First, BIBFAULT made clear they went to a therapist together, so the idea that Mr. BIBFAULT hasn’t been invested in his wife’s sexual pleasure is counter factual.

Second, there isn’t any evidence that BIBFAULT has told husband what he should do differently in bed. A lover can’t say, “I’m unsatisfied, fix it.” You have to articulate something you want your partner to do. BIBFAULT has been reading books on sex for years, but only just discovered vibrators? What books has she been reading? And if that reflects her knowledge of sex, than it seems hard to blame Mr. BIBFAULT for not unilaterally making changes. EmmaLiz thought BIBFAULT believes that oral sex is kinky, if so, she might not be giving any blow jobs, so she may never have discussed oral sex with Mr. BIBFAULT.
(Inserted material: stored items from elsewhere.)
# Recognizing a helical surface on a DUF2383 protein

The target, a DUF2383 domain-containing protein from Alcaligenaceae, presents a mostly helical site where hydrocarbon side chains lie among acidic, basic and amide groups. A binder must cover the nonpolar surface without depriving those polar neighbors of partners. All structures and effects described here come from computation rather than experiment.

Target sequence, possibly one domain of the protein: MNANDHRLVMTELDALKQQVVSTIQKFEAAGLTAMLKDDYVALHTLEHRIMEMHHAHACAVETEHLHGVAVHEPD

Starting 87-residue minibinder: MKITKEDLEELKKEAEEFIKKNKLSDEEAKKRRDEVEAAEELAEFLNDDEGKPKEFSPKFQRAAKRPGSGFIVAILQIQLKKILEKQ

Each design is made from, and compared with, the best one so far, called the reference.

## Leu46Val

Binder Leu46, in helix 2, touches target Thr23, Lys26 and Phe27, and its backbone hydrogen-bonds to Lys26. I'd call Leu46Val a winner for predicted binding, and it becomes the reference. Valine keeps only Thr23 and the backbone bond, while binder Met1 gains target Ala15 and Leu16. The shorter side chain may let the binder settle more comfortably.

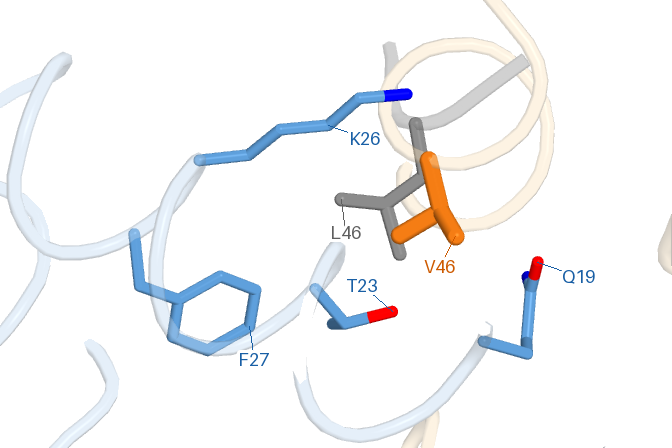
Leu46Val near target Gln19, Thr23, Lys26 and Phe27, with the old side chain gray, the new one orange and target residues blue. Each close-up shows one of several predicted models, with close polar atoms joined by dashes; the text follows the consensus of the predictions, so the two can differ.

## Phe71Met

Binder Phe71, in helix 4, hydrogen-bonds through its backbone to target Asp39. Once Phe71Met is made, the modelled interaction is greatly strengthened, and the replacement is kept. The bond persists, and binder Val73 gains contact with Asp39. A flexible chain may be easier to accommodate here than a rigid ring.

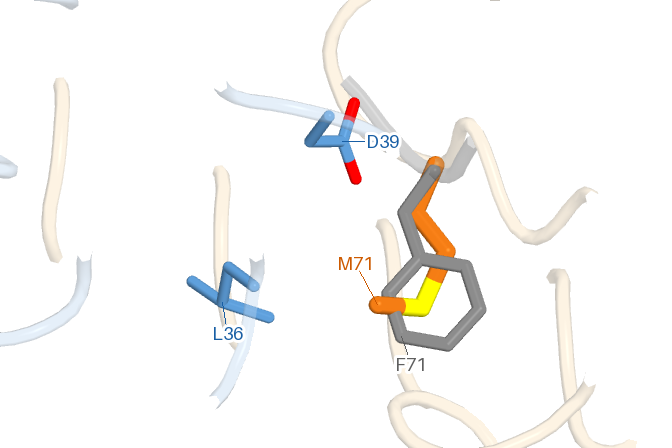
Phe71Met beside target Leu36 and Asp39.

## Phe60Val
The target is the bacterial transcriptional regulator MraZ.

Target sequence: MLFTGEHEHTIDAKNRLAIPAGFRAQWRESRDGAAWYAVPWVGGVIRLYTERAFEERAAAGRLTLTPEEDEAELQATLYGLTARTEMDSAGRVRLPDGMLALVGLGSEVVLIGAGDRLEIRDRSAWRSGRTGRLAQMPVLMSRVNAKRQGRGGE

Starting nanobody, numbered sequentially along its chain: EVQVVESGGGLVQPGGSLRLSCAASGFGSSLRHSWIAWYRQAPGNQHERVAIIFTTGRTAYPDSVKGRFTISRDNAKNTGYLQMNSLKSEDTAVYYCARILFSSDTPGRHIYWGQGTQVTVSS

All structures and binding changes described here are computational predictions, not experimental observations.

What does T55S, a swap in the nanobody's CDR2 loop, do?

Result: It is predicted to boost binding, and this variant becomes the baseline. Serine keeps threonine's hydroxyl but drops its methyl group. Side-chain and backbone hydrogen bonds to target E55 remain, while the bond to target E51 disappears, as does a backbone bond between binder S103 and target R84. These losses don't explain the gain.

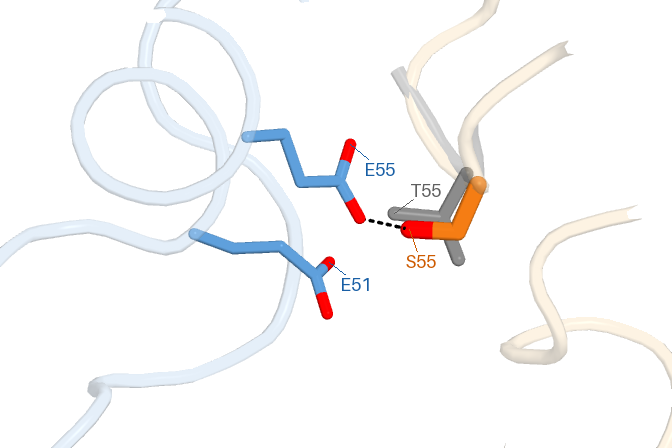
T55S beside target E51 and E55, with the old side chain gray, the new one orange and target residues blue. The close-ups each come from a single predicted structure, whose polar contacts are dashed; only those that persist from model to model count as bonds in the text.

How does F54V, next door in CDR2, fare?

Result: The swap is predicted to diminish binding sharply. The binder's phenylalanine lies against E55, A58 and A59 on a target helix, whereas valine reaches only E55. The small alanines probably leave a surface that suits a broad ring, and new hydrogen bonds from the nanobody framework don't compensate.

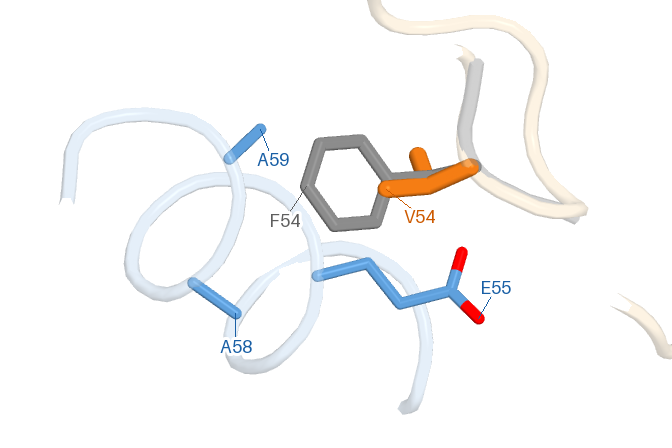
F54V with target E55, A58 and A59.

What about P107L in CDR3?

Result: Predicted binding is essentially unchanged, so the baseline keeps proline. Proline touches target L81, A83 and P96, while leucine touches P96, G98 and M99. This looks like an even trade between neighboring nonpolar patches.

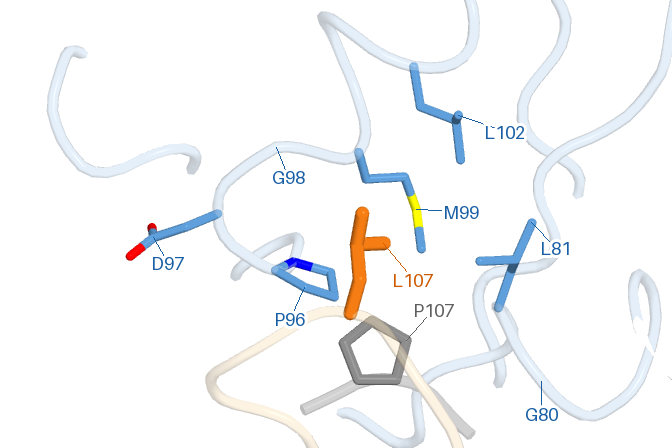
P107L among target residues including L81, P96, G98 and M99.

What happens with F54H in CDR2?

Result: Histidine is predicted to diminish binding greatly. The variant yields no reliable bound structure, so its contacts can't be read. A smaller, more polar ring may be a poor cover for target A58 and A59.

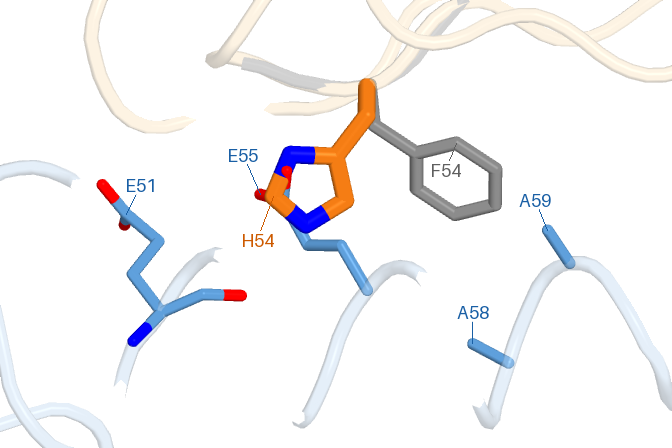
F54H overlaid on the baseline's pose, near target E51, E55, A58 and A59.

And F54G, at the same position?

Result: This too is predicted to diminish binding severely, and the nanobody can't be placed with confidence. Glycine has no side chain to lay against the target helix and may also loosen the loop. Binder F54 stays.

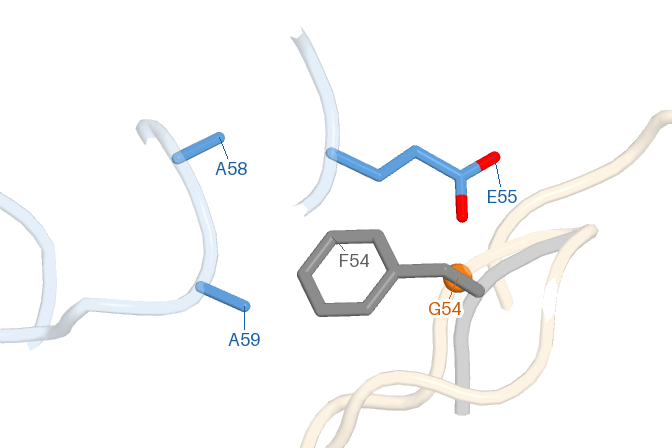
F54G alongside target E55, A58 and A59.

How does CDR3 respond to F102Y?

So, BIBFAULT doesn’t get a free pass, not if she hasn’t articulated what she need to Mr. BIBFAULT, and it’s not clear that she knows enough about sex to explain what she needs or how to get there.
60
@59: I mean, @58 does contextualize it a bit more :(
61
Sporty @54: As they are in their early 50s, I would expect it to be very common for the wife to have a higher sex drive.

I don't think a child's palate maturing is analogous to a fiftysomething being expected to learn new sexual tricks.

No @58: Thanks for the additional information. Sounds pretty hopeless. Assuming any kids they might have had would be grown up by now, I'd go for DTMFA as a solution.
62
@59. SublimeAfterglow. There is no way that I can see that the therapist was positive about sex and positive about marital monogamy; that he or she said 'there's a narrow problem to do with sex and I'm here to help you solve it', before pulling down a massive chart of the female genitals. The couple have not had a down-and-dirty, really specific conversation about her body. In fact, I don't think she knows her own body well enough yet to be able to give her husband guidance on what he could do orally e.g. 'lick in a wave motion, gently over my clit, then deeper to penetrate', so that she, for instance, could then run the vibrator over her hood.

They haven't done that primarily because he's embarrassed and thinks it's not his role, or that such a degree of attention to detail is a put-down, meaning he's not a good lover.

About oral sex, many women of traditional backgrounds are socialized into thinking that there's greater transgression or impropriety or 'dirtiness' in their wanting it (or wanting to explore it) than men. The onus is on him to go down on her first and to make it apparent, verbally or through noncoercive physical suggestion, that he wants some too.

My strong sense is that the right thing to do as responders to this letter is to encourage the LW to be more lovingly demanding of her husband.
63
@62: “My strong sense is that the right thing to do as responders to this letter is to encourage the LW to be more lovingly demanding of her husband.”

Rereading the original context it is clear she’s done everything within her power to try and convince him to prioritize her pleasure, something he is at complete personal odds to and feels threatened by. Thus we encourage her to find her own happiness when he denies her so.
64
@63. UndeadAyn. OK, that's the next step.

But it's a bigger step--and it's maybe harder for her to take than it would be for us. (We don't live in small communities. We aren't married to men who think that women should be happy just with blundering PIV sex. We weren't virgins when we formed lifelong commitments).

I hope she finds her happiness any way she can as well.